# [What this task involves]
In the material below, pictures must be dropped. Repeat exactly, and only, the lines from the line with "Every structure and" to the line with "N to L at position 52, laid", both ends included.

○ ○ ○ ○

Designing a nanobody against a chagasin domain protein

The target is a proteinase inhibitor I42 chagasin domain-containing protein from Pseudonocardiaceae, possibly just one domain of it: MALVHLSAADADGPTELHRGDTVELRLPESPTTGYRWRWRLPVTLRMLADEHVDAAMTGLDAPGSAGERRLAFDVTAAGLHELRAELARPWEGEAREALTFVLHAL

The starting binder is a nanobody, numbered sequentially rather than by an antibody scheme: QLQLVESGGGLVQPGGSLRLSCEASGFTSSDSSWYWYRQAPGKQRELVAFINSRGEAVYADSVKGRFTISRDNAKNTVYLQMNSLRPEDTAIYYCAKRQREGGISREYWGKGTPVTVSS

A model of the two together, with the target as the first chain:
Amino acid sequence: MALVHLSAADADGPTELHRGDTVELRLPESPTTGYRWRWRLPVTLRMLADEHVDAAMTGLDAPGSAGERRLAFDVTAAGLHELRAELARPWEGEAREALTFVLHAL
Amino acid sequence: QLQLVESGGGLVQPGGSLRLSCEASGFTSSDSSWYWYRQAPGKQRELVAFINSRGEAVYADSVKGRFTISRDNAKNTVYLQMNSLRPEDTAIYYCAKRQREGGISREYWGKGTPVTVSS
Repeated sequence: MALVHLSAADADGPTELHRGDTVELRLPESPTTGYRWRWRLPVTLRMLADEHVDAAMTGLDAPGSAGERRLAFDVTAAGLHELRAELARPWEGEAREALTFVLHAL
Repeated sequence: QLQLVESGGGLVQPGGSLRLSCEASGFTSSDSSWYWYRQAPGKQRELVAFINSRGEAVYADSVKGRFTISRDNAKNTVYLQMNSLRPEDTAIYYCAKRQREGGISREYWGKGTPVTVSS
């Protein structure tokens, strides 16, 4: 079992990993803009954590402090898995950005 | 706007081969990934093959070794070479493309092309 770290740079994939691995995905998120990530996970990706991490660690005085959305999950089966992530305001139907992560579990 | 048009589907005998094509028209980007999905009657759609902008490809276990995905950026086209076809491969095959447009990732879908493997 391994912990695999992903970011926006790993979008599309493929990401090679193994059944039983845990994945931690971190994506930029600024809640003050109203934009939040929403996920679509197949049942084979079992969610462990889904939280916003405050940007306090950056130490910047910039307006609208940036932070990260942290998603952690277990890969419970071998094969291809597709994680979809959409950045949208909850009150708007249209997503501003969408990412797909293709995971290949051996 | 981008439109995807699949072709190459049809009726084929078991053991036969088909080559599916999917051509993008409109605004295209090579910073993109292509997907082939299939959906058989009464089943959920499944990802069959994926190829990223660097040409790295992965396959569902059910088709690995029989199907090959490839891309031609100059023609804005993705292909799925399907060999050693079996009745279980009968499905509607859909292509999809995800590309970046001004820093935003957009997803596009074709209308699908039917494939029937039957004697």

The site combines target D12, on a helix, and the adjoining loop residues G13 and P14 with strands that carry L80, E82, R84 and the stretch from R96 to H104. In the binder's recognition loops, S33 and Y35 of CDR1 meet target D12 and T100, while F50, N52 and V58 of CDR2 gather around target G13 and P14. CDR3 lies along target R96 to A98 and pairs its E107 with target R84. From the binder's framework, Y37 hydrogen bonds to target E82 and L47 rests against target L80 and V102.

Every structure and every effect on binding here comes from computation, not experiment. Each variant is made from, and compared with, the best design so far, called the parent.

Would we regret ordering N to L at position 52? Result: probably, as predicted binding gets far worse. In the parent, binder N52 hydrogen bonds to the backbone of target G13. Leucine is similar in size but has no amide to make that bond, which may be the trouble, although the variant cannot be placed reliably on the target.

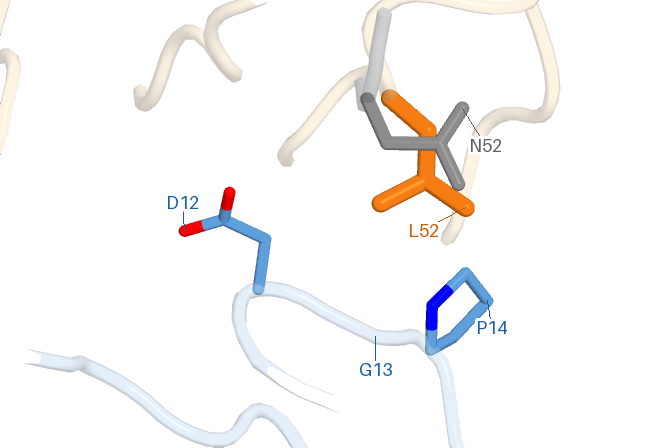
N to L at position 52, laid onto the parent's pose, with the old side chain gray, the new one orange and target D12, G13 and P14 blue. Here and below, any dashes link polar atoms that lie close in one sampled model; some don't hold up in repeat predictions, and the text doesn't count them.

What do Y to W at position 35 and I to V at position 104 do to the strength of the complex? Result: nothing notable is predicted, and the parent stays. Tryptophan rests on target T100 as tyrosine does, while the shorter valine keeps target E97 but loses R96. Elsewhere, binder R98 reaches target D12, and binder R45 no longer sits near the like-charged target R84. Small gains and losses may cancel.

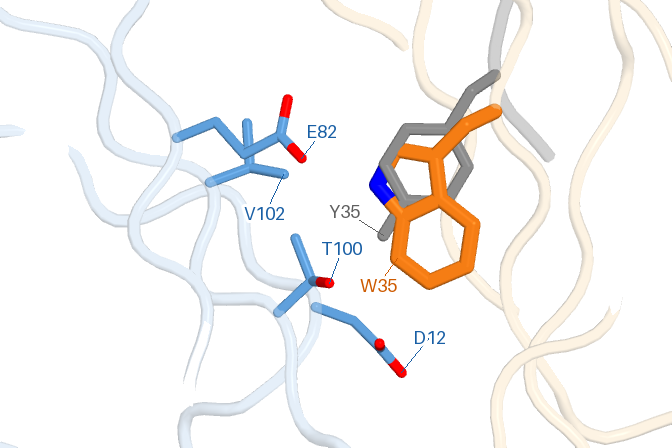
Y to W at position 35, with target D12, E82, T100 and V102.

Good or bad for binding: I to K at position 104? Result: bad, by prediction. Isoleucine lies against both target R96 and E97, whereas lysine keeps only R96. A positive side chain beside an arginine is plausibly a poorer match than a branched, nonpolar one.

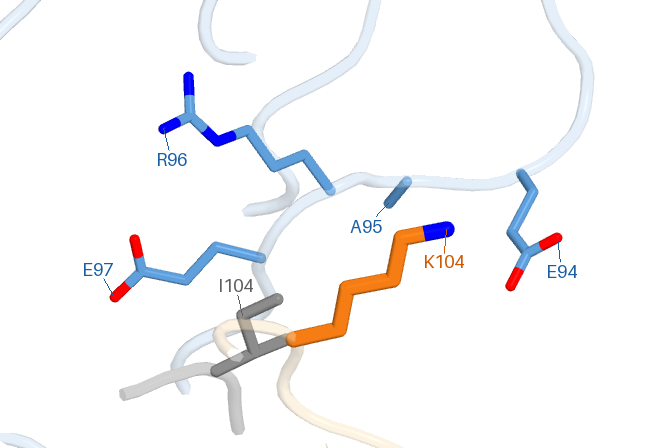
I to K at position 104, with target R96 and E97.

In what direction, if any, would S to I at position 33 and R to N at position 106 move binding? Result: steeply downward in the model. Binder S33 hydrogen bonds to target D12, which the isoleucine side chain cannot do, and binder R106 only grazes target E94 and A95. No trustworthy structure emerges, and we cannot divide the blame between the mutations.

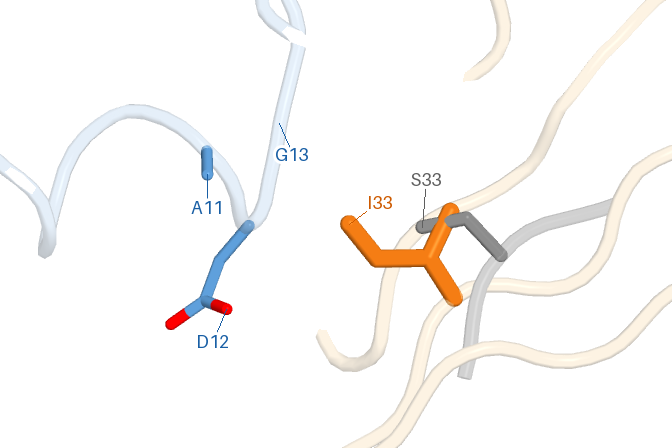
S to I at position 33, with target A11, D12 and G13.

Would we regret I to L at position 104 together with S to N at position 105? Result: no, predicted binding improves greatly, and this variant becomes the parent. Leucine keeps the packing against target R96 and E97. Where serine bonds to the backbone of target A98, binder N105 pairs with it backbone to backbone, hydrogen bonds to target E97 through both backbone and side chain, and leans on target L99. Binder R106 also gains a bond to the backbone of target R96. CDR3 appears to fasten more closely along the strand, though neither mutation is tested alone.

○ ○ ○ ○

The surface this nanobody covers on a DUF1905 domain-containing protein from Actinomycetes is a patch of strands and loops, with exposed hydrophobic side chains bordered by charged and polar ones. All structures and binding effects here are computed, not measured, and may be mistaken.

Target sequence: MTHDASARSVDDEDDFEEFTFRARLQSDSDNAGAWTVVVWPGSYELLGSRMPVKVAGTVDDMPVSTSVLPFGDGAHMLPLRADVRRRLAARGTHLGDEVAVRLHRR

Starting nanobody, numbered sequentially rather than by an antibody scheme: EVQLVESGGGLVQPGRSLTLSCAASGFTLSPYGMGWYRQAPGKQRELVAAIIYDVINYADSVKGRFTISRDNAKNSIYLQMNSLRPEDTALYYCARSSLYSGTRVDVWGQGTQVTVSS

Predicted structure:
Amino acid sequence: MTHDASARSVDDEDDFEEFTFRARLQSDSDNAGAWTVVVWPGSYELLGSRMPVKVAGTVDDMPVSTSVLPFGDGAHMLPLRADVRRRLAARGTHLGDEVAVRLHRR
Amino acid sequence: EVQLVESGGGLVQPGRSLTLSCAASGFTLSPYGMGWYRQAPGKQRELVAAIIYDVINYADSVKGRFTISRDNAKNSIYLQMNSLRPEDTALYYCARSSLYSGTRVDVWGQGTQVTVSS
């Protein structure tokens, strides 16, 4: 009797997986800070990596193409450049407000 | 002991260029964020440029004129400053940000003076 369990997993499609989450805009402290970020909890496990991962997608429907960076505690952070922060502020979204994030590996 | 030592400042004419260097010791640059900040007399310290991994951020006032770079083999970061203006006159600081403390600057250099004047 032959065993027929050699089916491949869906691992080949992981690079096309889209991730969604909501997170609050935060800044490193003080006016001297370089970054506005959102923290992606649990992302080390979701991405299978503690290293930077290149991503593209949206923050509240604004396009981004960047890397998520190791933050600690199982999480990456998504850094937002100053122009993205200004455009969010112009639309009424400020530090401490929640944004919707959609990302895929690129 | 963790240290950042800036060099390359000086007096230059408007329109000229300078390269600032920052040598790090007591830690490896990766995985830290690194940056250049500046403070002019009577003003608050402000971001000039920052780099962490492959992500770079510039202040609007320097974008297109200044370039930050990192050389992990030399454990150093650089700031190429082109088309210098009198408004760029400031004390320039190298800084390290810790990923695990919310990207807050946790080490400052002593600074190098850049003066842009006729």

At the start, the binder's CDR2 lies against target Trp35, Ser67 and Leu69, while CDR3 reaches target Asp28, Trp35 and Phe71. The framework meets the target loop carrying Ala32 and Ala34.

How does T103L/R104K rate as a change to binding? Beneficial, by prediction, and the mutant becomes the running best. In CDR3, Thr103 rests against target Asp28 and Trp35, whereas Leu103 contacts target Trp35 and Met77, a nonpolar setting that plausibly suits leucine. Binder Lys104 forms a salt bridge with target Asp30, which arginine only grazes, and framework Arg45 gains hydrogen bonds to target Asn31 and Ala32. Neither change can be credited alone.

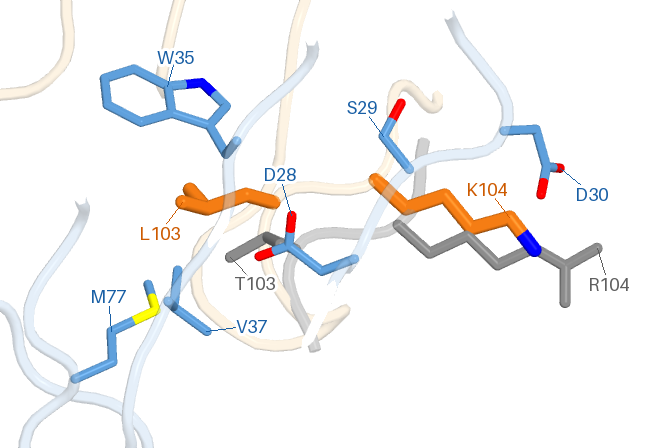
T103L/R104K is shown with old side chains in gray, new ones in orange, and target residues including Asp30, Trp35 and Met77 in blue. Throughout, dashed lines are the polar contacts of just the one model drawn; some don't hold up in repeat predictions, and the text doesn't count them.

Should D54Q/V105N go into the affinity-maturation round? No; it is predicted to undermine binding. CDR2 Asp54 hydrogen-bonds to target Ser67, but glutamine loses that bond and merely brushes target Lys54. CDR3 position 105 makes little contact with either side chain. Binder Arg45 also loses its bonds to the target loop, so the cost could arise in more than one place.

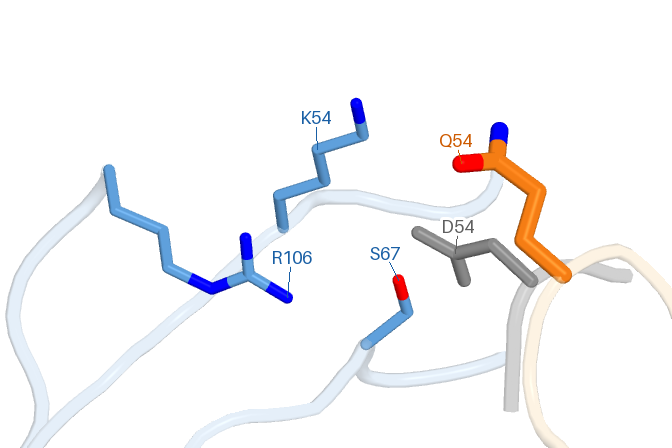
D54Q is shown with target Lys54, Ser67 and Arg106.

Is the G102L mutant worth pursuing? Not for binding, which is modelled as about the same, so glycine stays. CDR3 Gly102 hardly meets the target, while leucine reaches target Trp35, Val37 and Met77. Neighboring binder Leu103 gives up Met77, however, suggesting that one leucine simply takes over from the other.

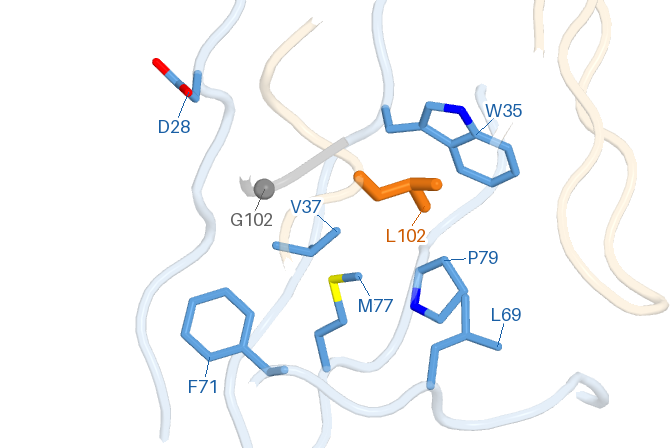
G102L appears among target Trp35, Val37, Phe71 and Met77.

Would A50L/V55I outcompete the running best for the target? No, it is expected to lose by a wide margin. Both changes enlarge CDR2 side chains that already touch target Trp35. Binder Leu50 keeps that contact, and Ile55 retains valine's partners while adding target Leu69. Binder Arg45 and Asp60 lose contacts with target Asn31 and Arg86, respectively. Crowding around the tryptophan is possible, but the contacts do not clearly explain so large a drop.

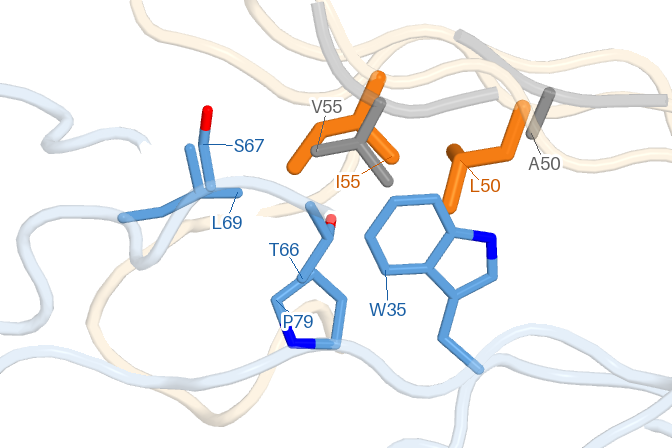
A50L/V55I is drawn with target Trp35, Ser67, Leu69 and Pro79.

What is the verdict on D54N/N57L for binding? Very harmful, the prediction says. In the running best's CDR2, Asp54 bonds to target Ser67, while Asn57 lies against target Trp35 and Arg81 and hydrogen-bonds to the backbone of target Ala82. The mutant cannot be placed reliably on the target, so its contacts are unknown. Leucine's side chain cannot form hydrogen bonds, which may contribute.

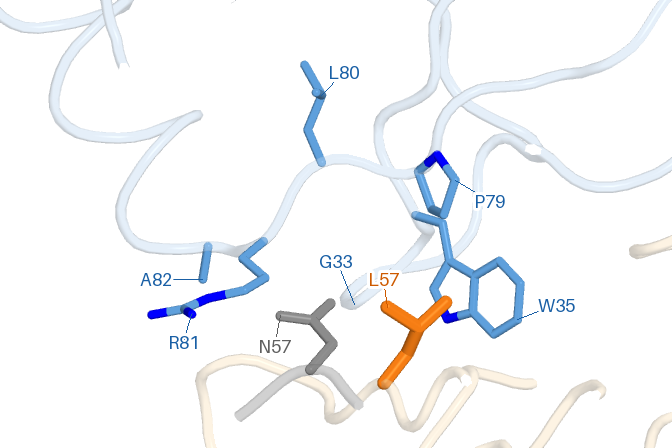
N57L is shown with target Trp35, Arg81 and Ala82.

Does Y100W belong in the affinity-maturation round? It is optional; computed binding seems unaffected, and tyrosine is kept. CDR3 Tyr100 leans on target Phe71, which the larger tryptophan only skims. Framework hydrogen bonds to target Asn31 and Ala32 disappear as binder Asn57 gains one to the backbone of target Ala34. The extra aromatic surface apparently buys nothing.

○ ○ ○ ○

# [Final answer]
Every structure and every effect on binding here comes from computation, not experiment. Each variant is made from, and compared with, the best design so far, called the parent.

Would we regret ordering N to L at position 52? Result: probably, as predicted binding gets far worse. In the parent, binder N52 hydrogen bonds to the backbone of target G13. Leucine is similar in size but has no amide to make that bond, which may be the trouble, although the variant cannot be placed reliably on the target.

N to L at position 52, laid onto the parent's pose, with the old side chain gray, the new one orange and target D12, G13 and P14 blue. Here and below, any dashes link polar atoms that lie close in one sampled model; some don't hold up in repeat predictions, and the text doesn't count them.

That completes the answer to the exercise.